I knew he had helped a lot of writers but I had no idea how many, and I knew people had respect for his work but I had no idea how much.

Thank you all so much for your comments.

Lori Erokan

Stuart Kaminsky is one of my all-time favorite mystery writers. He was a classic. This very night, before I knew of his passing, I was in a book store and looked under "K" in the Mystery Books section as I often do, just to see if there was an older book I'd missed, or maybe a new Abe Lieberman (my favorite!). I always suspected there had to be a little of Stuart in Toby, in Abe, in Lew, and in Rostnikov. I never knew him personally, but in knowing these characters, these good although imperfect men, I think we knew him. He will be greatly missed, and long remembered.

N. Fraser

Dear Kaminsky Family, Dec 26, 09
I have been away & when I returned to find out about Stuart (as I feel I knew him)...I am devastated. Thats the only word that can
describe how I feel abt losing such a great writer.
I loved the Russian Rostnikov the best of all & am so grateful for at least one more. Is there any hope that an unfinished book lies around to be completed & published?? IT would be a great moment for his many fans I'm sure!! It feels like losing yr best friend to me as his books have gotten our family through some terrible weather, awesome trips, sad nights in the hospital waiting room & so many more times & places. I wld gladly hv given him a liver transplant if I knew! Profoundly sad but with grateful thanks, Naomi M. (Osoyoos, British Columbia, Canada)

Dennis Slater

Very sad news. I was shocked when Iheard of Stuart Kaminsky's passing. First, since his style and imagination are such a loss to legions of fans; second, because I only discovered his work a mere six months ago. I know, I know, where have I been all this time?! Wwll, better late than never, and, since reading his story in the "Raymond Chandler's Philip Marlowe" collection, that was it. I was captured, and immediately fascinated as I'm sure all you long time Kaminsky fans have been for years. Since then I've read every Kaminsky I can lay my hands on. It began with Fonesca, then Rostnikov, Lieberman, and now Im hurtling through the Toby Peters mysteries.It's been one brilliance after another. Thank you Stuart Kaminsky for awesome reads!

Dennis Slater

Nancy Fenske

Despite my sadness, I had to smile when I read the NY Times Obit. They misspelled "Lew Fonesca",,..here is a copy and paste of the correction. Life imitates art!
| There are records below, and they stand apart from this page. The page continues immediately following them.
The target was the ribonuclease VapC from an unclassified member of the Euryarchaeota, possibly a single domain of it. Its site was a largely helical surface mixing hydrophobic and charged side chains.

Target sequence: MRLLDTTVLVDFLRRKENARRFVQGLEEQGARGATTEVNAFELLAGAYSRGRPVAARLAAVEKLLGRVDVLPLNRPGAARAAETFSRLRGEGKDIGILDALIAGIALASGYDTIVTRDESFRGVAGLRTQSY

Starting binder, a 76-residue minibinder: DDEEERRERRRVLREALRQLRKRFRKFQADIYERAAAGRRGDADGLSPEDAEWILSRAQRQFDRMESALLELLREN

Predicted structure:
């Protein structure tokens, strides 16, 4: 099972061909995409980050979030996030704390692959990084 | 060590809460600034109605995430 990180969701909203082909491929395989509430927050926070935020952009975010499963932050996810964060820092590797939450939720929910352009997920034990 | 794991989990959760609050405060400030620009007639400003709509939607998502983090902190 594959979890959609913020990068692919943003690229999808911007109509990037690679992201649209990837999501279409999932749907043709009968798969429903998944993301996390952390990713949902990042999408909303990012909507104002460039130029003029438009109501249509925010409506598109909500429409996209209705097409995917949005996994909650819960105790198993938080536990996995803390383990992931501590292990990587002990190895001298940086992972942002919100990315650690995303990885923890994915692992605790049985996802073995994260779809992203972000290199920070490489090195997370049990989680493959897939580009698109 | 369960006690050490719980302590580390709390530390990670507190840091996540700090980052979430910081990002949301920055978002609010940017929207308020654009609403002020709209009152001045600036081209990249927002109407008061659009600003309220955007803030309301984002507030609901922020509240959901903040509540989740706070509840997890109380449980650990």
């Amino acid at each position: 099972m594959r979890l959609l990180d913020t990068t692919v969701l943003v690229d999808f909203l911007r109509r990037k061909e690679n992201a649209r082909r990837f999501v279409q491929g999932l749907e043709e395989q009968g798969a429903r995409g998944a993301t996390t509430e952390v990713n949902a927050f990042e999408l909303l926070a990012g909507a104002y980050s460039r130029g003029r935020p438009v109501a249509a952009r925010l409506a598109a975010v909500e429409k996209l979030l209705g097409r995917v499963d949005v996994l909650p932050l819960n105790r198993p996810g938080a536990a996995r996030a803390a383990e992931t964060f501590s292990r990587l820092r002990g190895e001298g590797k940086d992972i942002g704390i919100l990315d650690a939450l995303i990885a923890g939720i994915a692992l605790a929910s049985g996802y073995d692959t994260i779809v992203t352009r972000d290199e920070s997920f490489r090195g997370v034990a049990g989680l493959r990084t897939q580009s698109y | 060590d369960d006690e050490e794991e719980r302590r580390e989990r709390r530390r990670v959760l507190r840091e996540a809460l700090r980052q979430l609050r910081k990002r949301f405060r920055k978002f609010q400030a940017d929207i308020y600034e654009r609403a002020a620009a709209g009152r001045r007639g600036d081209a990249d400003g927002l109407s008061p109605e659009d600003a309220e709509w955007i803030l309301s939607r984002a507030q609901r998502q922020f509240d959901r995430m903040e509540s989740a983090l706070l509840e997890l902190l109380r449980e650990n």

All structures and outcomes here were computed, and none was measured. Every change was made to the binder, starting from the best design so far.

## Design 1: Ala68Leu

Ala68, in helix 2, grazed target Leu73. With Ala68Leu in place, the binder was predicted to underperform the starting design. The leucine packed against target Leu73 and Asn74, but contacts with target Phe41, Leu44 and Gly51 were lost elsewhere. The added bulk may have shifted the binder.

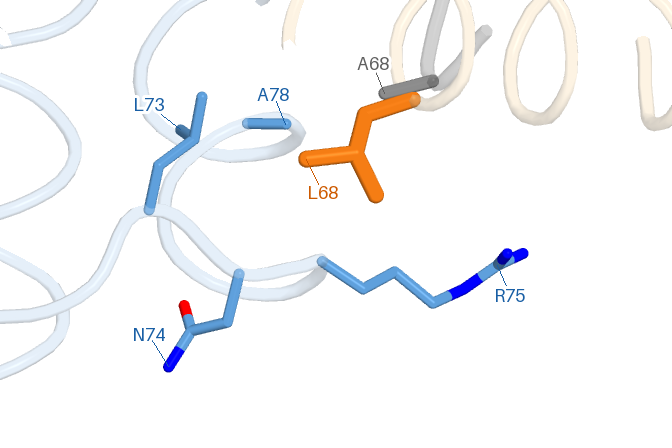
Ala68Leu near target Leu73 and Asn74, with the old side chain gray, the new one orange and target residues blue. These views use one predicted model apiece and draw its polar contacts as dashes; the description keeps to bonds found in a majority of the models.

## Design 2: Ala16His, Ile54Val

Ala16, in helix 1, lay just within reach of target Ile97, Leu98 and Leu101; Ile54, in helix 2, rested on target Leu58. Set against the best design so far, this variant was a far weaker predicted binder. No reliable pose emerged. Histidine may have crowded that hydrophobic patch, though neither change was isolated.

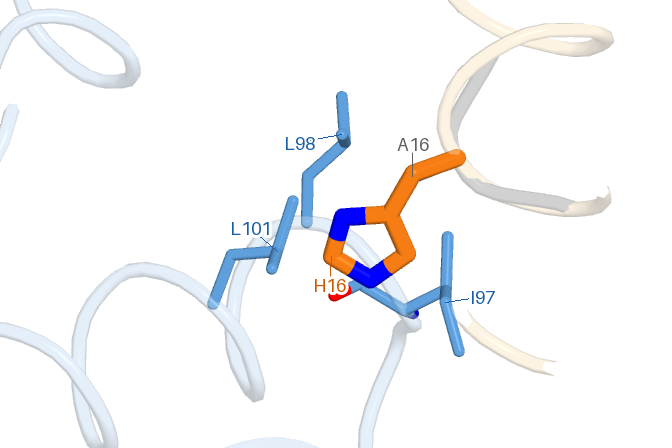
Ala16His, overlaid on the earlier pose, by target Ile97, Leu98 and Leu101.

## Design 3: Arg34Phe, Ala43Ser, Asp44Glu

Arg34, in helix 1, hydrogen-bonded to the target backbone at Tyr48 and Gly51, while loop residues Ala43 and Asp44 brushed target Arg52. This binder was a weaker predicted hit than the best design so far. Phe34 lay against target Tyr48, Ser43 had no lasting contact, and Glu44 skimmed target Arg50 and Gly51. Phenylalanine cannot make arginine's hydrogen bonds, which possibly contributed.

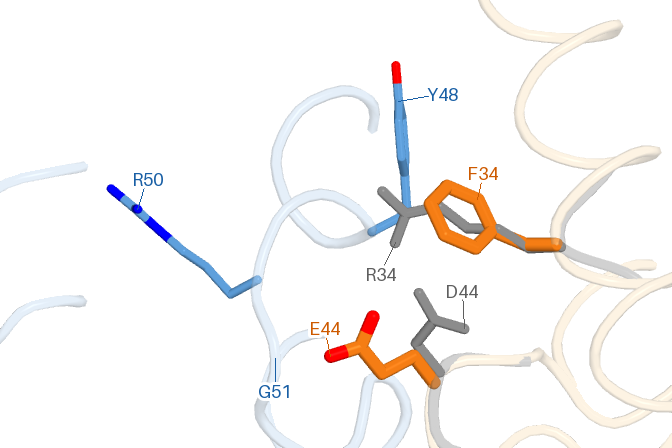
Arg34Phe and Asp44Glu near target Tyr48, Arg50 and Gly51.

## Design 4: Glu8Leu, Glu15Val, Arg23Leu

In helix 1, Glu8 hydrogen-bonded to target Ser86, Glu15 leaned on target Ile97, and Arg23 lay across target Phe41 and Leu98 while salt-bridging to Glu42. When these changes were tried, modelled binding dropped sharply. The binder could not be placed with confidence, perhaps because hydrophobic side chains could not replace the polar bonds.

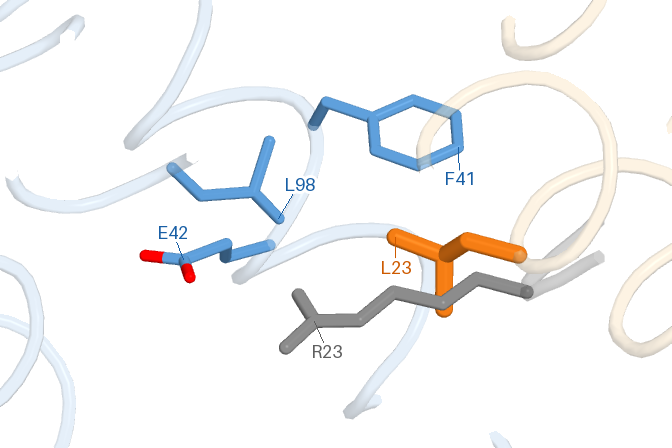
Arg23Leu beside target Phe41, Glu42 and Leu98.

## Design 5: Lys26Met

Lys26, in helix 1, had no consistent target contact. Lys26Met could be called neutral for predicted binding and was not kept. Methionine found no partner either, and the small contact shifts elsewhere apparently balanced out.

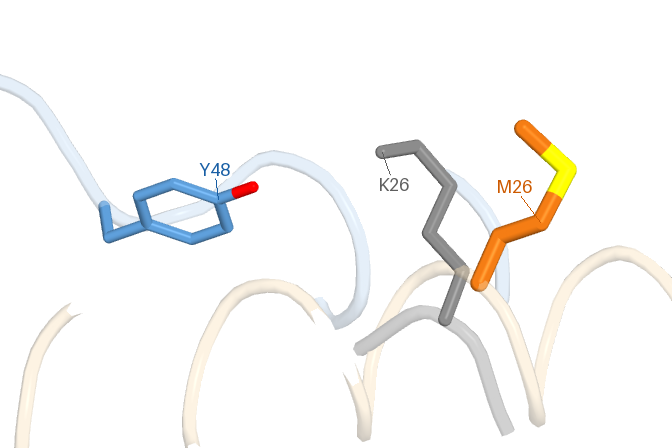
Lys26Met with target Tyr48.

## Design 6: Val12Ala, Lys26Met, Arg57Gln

This article has been revised to reflect the following correction:
Correction: October 15, 2009
An obituary on Wednesday about the mystery novelist Stuart M. Kaminsky misspelled the surname of one of his series characters. The “depressive process server working in Sarasota” is Lew Fonesca, not Fonseca.

Link to obit:


Lisa S.

I'm a little late on this but I just discovered Mr. Kaminsky and have devoured the Lieberman and Rostnikov series. A great writer, very profoundly missed.